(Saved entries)
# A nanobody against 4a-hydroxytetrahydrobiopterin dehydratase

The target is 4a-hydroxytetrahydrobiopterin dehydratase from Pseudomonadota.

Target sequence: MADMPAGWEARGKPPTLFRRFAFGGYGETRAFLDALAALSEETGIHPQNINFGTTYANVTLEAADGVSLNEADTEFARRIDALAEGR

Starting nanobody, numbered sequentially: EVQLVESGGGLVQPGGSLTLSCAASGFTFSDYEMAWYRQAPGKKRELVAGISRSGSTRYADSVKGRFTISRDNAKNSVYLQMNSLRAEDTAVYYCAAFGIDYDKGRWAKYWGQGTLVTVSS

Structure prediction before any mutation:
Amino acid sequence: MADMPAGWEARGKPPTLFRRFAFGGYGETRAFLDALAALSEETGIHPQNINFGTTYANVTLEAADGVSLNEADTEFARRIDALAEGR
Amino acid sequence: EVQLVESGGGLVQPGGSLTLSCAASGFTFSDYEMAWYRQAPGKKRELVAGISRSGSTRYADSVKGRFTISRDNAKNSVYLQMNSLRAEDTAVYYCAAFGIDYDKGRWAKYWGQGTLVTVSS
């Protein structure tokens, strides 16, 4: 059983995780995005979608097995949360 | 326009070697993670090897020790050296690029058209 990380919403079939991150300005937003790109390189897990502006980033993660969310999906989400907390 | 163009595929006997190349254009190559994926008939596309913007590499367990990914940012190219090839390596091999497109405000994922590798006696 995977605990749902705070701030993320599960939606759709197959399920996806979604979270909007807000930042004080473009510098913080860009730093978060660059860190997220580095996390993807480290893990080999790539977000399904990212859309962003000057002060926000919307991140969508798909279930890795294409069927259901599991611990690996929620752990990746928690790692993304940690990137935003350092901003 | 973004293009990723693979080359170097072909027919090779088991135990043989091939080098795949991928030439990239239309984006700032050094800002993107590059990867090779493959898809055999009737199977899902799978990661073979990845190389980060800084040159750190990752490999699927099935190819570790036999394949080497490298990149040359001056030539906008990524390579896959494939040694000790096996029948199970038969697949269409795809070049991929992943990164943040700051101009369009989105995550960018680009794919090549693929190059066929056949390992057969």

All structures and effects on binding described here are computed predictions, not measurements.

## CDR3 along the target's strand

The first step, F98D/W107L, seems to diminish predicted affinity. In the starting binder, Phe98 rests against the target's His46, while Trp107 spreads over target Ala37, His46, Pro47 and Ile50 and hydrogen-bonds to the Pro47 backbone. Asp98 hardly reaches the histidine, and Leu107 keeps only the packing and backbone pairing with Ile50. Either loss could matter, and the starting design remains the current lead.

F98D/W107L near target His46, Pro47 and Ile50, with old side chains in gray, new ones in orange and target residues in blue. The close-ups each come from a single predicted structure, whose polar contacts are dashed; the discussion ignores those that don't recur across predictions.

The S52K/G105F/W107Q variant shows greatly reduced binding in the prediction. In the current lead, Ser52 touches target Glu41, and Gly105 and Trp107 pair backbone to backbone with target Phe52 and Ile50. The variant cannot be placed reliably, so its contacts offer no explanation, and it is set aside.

--

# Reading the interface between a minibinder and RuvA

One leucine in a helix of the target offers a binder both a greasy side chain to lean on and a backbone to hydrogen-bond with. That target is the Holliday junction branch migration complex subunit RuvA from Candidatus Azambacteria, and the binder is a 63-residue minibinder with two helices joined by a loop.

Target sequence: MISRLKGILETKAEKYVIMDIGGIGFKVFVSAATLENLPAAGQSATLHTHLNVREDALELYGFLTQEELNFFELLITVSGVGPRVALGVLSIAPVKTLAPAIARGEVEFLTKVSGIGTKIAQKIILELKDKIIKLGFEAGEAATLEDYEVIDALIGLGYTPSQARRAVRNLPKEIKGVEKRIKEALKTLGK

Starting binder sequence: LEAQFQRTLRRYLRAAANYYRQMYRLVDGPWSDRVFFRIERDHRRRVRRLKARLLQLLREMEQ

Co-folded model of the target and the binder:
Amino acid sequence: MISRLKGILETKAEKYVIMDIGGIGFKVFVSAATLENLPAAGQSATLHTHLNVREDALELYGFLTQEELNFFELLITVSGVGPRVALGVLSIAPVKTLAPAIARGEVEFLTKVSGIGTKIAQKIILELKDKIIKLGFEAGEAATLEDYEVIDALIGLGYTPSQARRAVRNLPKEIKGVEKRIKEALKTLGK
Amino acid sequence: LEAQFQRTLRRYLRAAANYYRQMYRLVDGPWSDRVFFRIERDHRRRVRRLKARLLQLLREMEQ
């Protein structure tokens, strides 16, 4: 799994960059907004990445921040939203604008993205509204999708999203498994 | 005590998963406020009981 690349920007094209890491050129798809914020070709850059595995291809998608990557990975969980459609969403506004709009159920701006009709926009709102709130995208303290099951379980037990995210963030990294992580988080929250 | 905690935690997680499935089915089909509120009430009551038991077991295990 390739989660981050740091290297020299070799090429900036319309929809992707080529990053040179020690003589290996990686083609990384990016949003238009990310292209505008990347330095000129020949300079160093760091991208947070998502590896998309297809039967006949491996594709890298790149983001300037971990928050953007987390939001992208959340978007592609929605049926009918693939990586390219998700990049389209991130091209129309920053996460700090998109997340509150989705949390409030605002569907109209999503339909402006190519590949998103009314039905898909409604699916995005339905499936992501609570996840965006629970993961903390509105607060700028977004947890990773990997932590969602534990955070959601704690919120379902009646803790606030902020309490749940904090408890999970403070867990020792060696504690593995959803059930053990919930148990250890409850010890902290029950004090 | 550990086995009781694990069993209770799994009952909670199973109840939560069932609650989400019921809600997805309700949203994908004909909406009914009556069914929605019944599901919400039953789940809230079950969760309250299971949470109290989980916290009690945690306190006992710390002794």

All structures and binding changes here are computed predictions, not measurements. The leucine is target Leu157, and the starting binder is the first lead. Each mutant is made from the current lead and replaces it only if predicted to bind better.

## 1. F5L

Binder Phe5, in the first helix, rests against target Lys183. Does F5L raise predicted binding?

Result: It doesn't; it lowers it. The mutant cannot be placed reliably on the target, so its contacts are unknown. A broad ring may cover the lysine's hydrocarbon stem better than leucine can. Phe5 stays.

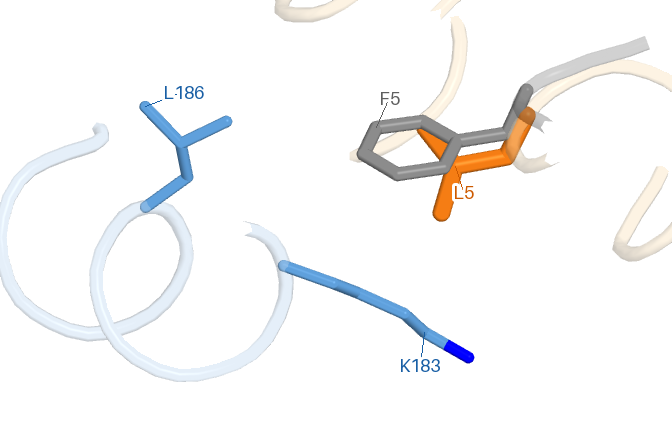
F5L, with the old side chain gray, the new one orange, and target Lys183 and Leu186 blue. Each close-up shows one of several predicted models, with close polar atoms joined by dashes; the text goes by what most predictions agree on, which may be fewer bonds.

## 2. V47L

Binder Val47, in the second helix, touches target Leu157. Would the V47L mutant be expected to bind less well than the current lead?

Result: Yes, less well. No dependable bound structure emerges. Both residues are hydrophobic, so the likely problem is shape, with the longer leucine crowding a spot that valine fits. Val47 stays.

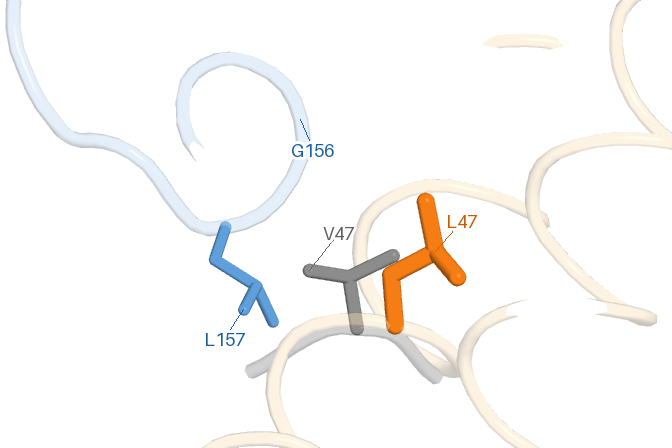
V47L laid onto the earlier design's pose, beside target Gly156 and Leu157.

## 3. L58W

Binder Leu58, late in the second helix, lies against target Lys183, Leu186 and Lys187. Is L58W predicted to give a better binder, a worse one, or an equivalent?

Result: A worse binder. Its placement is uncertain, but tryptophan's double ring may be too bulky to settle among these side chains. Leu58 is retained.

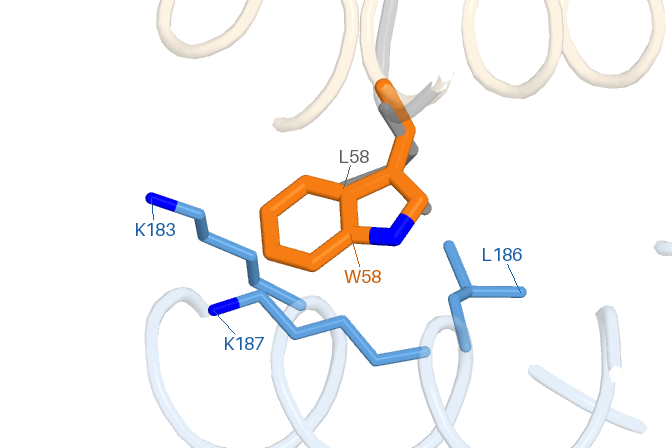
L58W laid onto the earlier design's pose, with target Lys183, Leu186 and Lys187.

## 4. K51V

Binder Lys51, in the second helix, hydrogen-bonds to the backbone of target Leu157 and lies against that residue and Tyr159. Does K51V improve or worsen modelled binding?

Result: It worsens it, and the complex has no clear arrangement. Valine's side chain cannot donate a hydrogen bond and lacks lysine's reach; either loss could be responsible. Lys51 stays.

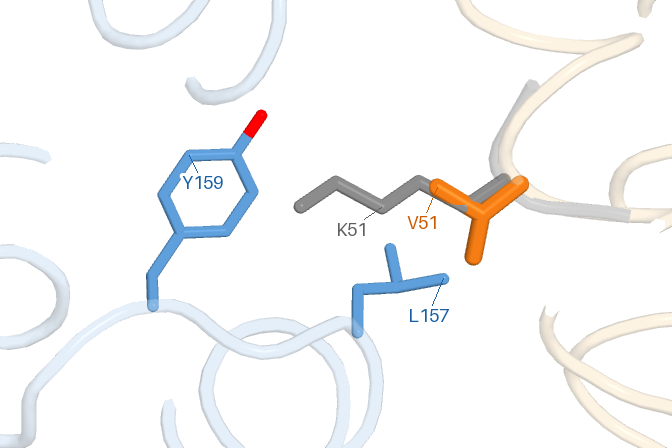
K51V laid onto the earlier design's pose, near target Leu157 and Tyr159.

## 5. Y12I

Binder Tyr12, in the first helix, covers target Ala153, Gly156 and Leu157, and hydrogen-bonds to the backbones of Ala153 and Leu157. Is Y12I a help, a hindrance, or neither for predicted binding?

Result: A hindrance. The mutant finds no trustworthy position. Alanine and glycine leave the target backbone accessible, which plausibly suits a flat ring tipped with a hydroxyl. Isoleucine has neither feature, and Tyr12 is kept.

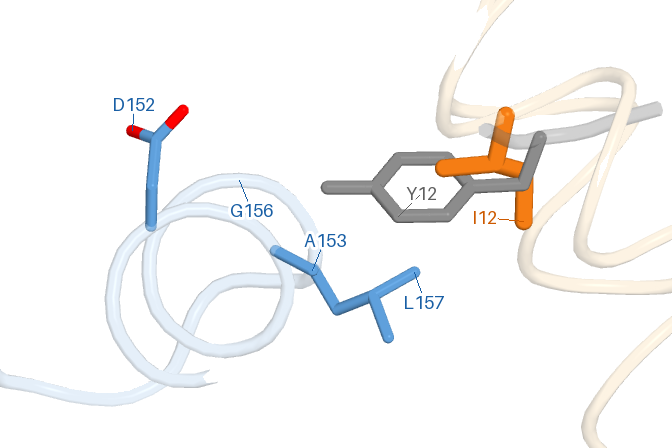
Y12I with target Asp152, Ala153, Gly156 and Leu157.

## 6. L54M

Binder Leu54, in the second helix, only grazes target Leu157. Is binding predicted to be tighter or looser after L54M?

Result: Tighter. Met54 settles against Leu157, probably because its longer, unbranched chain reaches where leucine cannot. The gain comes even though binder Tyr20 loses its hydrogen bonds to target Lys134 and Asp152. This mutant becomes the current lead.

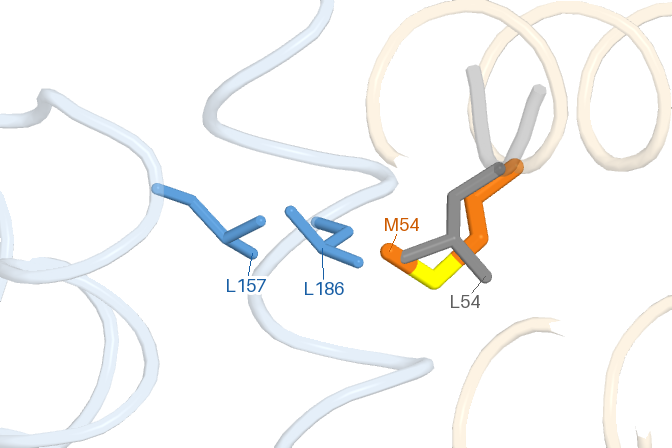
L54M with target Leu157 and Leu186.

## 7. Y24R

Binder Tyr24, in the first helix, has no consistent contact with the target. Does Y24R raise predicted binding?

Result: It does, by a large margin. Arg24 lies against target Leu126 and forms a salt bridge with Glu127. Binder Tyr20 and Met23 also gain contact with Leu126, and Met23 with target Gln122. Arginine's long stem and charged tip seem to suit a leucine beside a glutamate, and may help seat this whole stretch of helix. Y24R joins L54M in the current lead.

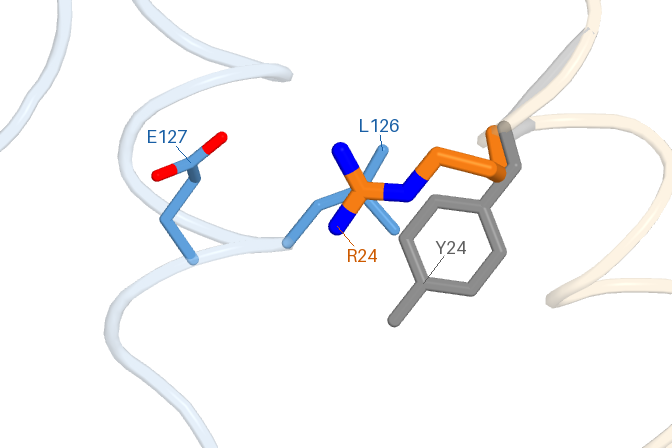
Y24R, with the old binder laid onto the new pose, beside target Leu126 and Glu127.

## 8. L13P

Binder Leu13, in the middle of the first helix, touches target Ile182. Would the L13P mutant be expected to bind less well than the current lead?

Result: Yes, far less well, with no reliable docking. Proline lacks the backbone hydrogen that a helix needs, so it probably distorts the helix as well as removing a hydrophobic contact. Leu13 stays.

PROBLEM TO SOLVE:
All that should appear in the answer is the lines above from the line with "Result: It worsens" through the line with "Binder Tyr12, in", retyped exactly, pictures left out.

WRITTEN REPLY:
Result: It worsens it, and the complex has no clear arrangement. Valine's side chain cannot donate a hydrogen bond and lacks lysine's reach; either loss could be responsible. Lys51 stays.

K51V laid onto the earlier design's pose, near target Leu157 and Tyr159.

## 5. Y12I

Binder Tyr12, in the first helix, covers target Ala153, Gly156 and Leu157, and hydrogen-bonds to the backbones of Ala153 and Leu157. Is Y12I a help, a hindrance, or neither for predicted binding?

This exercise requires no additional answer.